Penn State University climate scientist Richard Alley is quoted in the exclusive video cautioning that “the history of Greenland is very clear. When it’s warm, there’s no ice on Greenland; when it’s cold, there’s lots of ice on Greenland.”
Greenland is “very tightly tied to temperature, and if it gets too hot it goes away. And too hot is not very many degrees away from where we are now.”
Hubbard points to data demonstrating “a marked speed-up event” in melting of Greenland’s interior ice sheet since 2010…an area he says “did nothing before.” He says melting of the 1,500-meter thick interior ice over the past three or four summers has accelerated by 2 to 3 percent a year, moving more mass to lower elevations of the ice sheet.
“The Greenland ice sheet is deglaciating, it’s drawing down the interior of the ice sheet faster than the models assume at present, causing untold damage to the base of the ice sheet” in interior regions not susceptible to such water input over at least the past 10,000 years.

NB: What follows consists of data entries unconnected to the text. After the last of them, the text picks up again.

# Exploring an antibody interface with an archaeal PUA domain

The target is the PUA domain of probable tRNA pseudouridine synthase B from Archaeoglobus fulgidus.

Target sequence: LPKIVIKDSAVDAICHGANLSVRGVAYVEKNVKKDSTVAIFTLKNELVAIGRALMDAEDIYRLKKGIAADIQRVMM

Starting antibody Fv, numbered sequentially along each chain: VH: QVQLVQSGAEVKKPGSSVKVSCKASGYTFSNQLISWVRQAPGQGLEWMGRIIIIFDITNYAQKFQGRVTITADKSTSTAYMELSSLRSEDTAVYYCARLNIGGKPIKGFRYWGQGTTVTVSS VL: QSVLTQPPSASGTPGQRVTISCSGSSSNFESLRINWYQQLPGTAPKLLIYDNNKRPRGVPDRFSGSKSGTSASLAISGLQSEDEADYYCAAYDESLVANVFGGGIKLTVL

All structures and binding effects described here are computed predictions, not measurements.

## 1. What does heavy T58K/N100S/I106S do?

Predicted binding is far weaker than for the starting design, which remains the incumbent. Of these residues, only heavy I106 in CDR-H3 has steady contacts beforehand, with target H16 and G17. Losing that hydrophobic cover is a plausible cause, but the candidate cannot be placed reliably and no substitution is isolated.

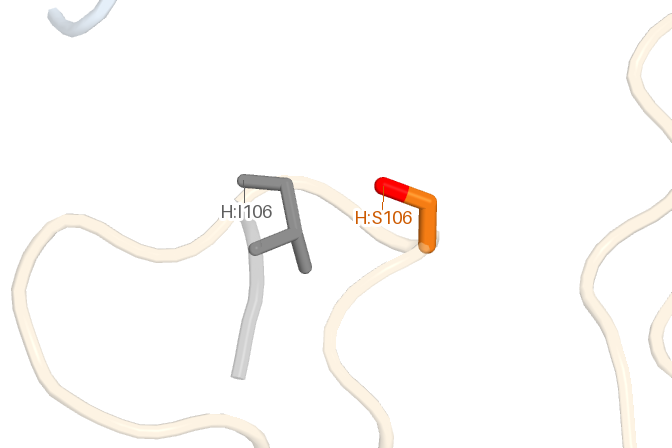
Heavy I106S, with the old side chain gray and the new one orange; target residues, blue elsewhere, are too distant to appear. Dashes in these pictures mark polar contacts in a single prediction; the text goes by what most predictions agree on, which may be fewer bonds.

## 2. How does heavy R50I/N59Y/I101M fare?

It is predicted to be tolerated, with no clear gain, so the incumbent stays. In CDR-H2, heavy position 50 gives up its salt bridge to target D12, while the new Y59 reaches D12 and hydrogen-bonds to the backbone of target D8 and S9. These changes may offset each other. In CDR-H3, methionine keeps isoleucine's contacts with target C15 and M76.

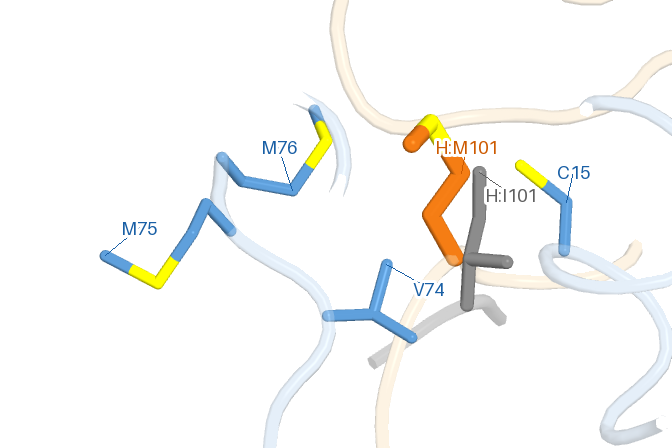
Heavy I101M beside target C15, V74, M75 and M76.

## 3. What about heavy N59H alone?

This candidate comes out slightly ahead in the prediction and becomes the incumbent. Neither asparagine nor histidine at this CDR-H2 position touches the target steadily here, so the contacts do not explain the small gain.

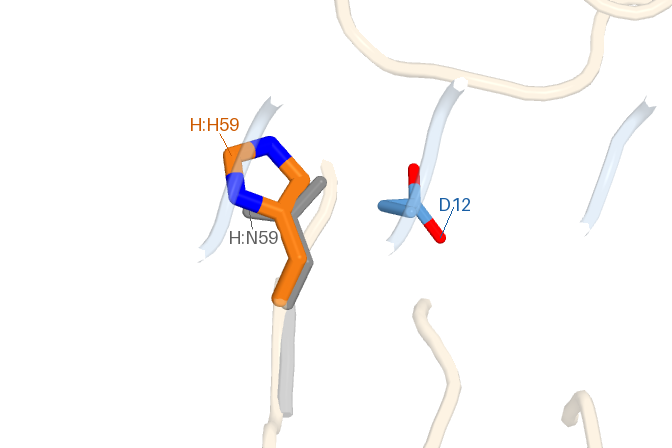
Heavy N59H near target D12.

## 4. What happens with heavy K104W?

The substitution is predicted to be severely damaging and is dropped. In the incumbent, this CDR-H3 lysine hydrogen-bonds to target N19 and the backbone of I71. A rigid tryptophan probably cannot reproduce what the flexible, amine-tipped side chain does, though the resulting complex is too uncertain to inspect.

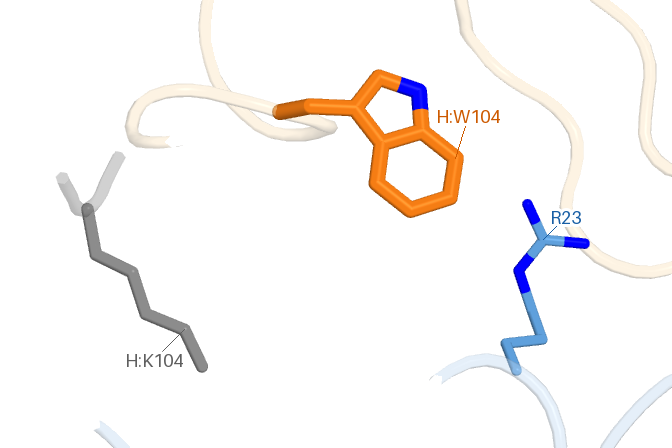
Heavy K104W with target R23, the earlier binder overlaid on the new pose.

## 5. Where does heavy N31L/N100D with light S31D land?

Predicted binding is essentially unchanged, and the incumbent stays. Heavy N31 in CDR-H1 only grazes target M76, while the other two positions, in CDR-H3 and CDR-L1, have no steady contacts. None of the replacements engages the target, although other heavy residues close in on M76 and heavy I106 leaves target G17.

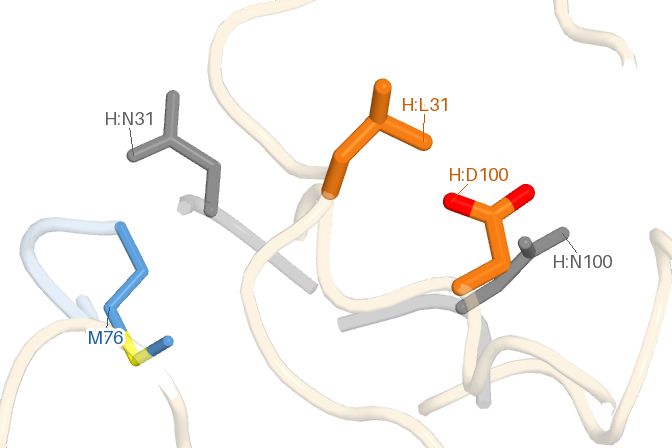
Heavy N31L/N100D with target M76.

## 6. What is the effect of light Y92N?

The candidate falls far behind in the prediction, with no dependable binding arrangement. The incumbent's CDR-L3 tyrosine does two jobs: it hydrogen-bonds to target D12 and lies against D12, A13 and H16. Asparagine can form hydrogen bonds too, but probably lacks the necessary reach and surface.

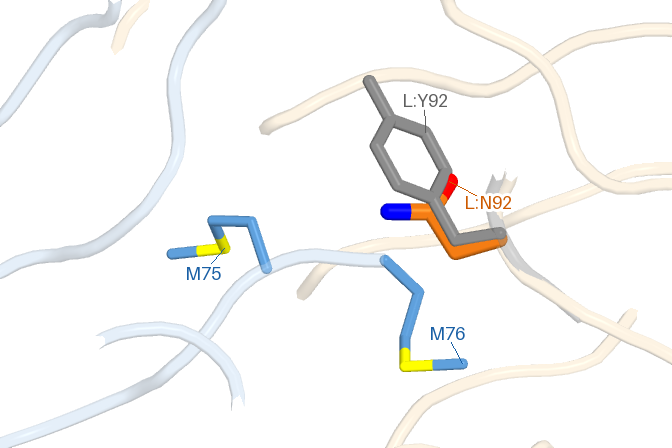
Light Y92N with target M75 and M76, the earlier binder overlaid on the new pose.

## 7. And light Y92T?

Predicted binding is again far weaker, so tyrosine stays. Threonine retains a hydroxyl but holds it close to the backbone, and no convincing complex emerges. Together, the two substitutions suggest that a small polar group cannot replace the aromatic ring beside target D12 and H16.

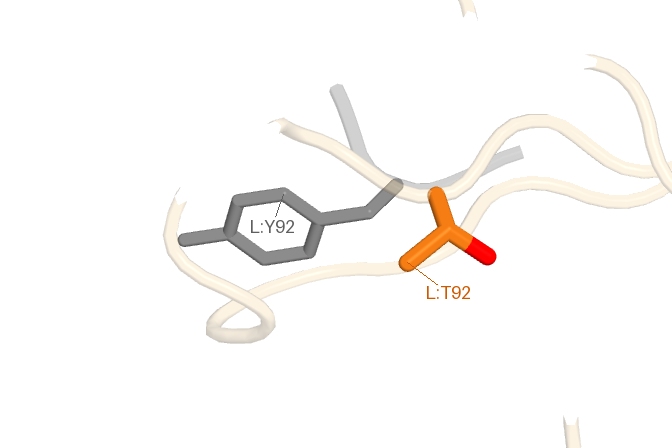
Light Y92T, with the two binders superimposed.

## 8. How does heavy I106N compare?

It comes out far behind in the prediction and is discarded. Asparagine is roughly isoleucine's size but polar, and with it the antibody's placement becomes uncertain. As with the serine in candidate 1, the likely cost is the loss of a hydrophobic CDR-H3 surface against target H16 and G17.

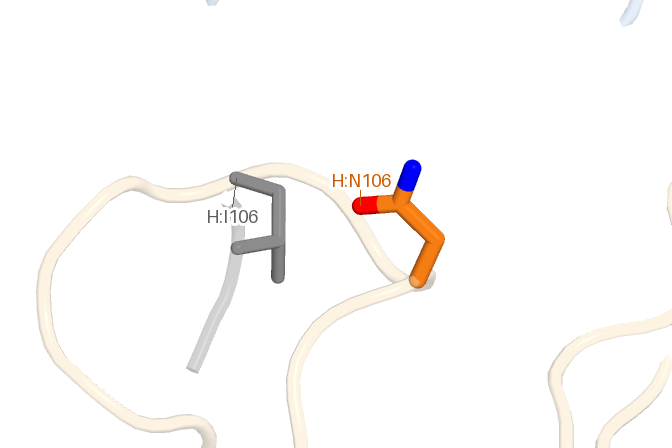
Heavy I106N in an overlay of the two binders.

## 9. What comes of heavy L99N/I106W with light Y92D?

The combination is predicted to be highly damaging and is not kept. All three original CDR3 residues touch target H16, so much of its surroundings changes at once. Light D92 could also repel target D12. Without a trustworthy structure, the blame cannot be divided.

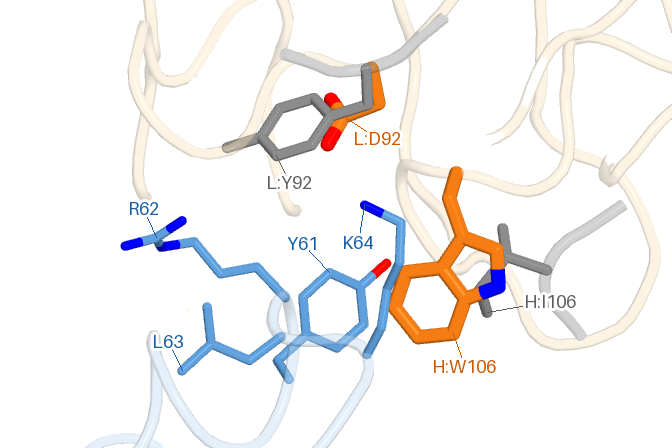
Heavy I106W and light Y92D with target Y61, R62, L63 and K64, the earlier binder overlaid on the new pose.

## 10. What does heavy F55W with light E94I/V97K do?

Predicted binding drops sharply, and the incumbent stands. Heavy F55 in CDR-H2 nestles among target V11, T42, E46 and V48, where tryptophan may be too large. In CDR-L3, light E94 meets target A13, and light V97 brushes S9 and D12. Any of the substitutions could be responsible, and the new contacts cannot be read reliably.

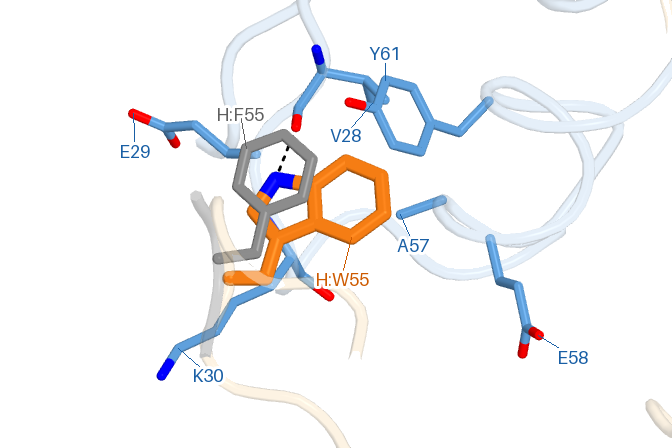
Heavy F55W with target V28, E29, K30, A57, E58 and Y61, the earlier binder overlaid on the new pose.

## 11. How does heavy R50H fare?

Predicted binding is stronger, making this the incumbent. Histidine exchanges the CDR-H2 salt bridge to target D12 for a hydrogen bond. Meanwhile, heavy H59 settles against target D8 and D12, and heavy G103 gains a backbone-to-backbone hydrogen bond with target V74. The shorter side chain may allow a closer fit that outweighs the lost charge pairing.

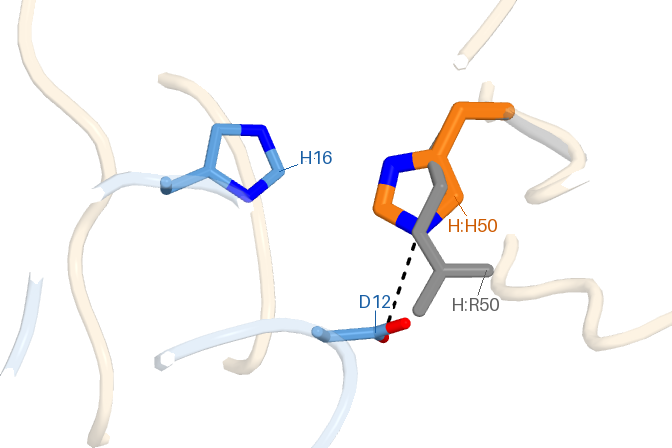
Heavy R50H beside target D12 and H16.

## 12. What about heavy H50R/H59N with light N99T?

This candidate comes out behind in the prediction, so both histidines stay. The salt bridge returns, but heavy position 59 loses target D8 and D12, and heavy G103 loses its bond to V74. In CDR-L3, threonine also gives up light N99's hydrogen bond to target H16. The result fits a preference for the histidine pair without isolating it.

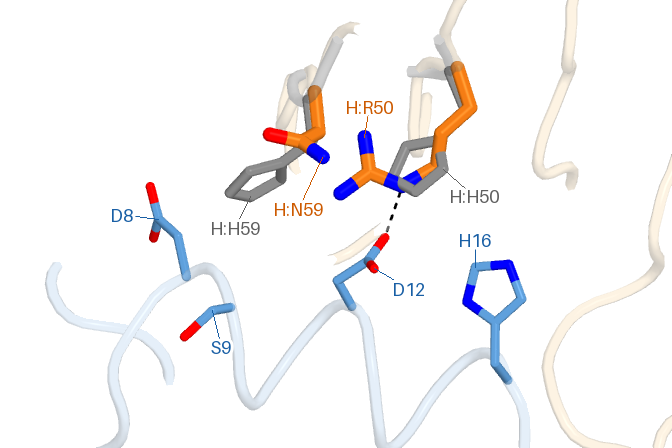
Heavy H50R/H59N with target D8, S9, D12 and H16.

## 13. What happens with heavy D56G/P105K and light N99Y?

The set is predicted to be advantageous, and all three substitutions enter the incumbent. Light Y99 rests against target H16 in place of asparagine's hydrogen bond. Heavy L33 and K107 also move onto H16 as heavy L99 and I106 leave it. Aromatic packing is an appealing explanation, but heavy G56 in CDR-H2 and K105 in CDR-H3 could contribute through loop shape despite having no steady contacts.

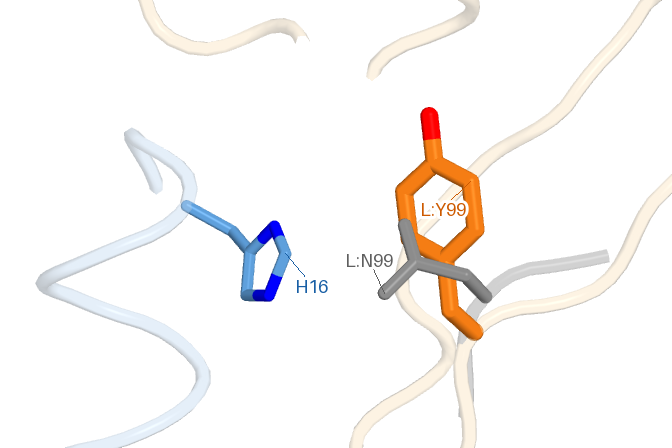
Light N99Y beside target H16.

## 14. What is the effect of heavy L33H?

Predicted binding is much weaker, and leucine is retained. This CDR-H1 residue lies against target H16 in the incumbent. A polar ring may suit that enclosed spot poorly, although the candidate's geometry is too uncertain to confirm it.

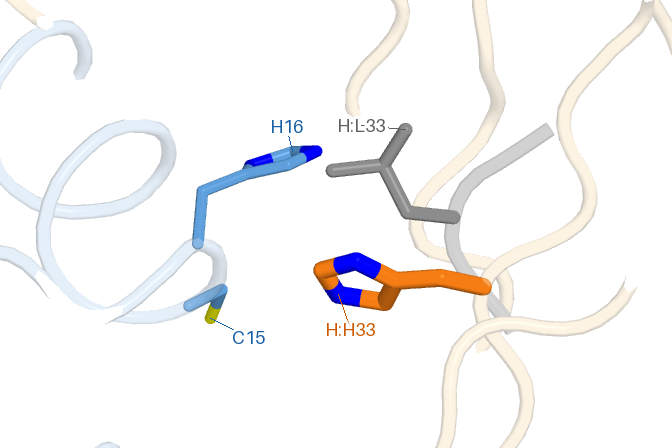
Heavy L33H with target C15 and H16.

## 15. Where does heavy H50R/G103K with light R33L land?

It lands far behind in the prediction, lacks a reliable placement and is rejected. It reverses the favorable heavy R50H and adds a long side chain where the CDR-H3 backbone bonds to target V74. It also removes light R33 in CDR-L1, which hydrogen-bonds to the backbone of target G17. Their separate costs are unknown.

Climate scientist Jason Box of the Geological Society of Denmark and Greenland, lead on the “Dark Snow Project” research trip*, explains that the relatively warm water draining down into the ice “heats the ice sheet internally.”
That increase in melt water has “a softening effect” on the ice, he says.
“The ice sheet in its interior is accelerating, and the melt at the margin is enhanced. And I think that means this ice sheet is actively accelerating. And that’s a pretty serious problem for sea-level rise.”
* “Dark Snow Project“ research trip was underwritten through a web-based crowd-sourced funding initiative, which attracted, along with other sources and funding, a $25,000 grant from The Grantham Foundation for Protection of the Environment, which also supports the work of The Yale Forum on Climate Change & The Media.